In this way, in this embodiment, since the outside air circulation groove is provided to allow outside air to flow into the bonded portion, there is an effect that the adhesive can be dried in a short time.

In the above embodiment, key contacts are provided on the case, but the present invention can also be applied to a general keyboard in which an elastic member having key contacts is arranged on the upper surface of a wiring board. If this is done, there is no need to provide a key contact on the case.

[Effects of the Invention] As explained above, in the electronic device according to the present invention, a plurality of predetermined locations on the inner surface of the device case where the circuit boards are bonded are located at positions slightly lower than the bonding surface of one circuit board. Adhesive pedestals having upper surfaces and surrounded by grooves are formed, and the circuit board is bonded to the inner surface of the device case by pressing the circuit board from above the adhesive applied dropwise to the upper surface of these adhesive pedestals. This structure has the advantage that the layer thickness of the adhesive applied by potting to a plurality of predetermined locations is uniform, and thereby the adhesive force can be made uniform.
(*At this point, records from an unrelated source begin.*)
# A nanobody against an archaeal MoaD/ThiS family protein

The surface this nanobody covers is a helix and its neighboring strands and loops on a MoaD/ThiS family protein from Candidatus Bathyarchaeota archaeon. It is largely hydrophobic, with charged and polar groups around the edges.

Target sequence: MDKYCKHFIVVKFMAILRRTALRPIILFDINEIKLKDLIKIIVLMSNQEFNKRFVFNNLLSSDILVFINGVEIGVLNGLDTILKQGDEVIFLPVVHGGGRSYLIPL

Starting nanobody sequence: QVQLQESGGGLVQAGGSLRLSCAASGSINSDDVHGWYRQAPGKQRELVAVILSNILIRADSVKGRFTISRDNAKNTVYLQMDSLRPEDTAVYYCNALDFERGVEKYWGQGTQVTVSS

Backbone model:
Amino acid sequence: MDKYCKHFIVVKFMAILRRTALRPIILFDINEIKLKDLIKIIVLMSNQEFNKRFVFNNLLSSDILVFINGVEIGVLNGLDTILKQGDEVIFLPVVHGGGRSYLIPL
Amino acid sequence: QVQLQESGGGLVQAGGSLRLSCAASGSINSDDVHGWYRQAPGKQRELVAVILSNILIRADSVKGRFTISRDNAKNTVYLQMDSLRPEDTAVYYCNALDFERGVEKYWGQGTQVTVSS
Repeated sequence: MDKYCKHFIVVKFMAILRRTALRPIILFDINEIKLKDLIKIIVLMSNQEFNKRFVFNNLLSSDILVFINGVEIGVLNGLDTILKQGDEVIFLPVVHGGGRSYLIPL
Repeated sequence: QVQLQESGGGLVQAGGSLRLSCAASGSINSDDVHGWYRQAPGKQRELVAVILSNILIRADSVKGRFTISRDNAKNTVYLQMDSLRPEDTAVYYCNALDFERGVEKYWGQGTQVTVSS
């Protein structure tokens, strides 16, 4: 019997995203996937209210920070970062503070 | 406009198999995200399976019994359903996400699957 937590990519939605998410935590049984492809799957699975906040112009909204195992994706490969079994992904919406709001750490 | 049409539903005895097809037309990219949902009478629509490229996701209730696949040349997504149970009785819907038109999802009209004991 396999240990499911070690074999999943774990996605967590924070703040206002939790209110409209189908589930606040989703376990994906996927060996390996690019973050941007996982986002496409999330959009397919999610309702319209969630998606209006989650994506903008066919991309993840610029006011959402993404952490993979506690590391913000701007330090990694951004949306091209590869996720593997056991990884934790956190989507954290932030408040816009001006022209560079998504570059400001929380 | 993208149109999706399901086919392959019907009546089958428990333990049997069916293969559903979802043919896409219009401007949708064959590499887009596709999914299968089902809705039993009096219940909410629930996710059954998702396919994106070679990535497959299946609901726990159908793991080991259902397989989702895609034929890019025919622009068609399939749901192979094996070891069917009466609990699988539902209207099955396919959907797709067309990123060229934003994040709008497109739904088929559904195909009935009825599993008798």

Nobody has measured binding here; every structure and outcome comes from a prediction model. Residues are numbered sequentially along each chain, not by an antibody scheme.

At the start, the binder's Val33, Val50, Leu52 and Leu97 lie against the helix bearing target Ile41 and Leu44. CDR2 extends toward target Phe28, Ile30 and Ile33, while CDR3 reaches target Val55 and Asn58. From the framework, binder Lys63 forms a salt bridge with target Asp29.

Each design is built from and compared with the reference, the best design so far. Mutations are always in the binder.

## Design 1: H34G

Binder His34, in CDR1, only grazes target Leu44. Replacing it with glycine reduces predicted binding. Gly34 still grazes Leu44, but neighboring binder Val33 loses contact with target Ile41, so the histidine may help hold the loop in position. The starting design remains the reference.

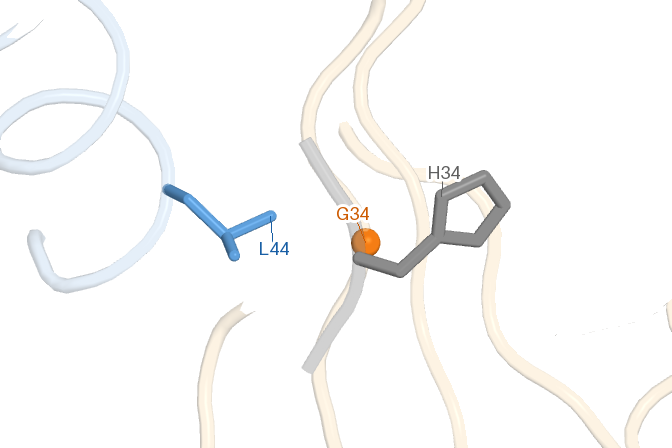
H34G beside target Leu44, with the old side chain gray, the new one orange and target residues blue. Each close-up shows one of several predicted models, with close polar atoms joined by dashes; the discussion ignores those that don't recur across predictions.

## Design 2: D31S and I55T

[Brief explanation of the drawing]

Each of the drawings shows an embodiment of the present invention, and FIG. 1 is an exploded perspective view of a thin-type slave computer to which the present invention is applied, FIG. 2 is an external perspective view of the same thin-type electronic computer, and FIG. Figure 2 is a cross-sectional view taken along the ■-■ line in Figure 2, Figure 4 is an enlarged cross-sectional view showing the adhesive application part of the case, Figure 5 is an enlarged cross-sectional view showing the adhesive after the wiring board base material, and Figure 6 is an enlarged cross-sectional view showing the adhesive applied after the wiring board base material. 1 is a diagram showing an automatic assembly line for a thin electronic computer according to the present invention. 1...Thin computer, 2...Case, 2a...Board storage section, 2a2...Adhesive pedestal, 2&4...Top surface , 2a5...
・Groove, 6...Wiring board, io...IC
Pellets, 12...Water-soluble adhesive. Patent Applicant, Casio Computer Co., Ltd. Agent Patent Attorney Machi 1) Tadashi Toshi Figure 2 Figure 3 Figure 4 Figure 5

Claims (1)

[Claims] In an electronic device in which a circuit board on which an electronic component such as an IC chip is attached is adhesively fixed to the inner surface of the device case, the circuit board is attached to a plurality of predetermined locations on the inner surface of the device case on which the circuit board is bonded and mounted. Adhesive pedestals having upper surfaces located at a position slightly lower than the bonding mounting surface of the circuit board and surrounded by a groove are formed, and the adhesive applied dropwise to the upper surfaces of these adhesive pedestals is formed. An electronic device characterized in that the circuit board is pressed from above and adhered to the inner surface of the device case.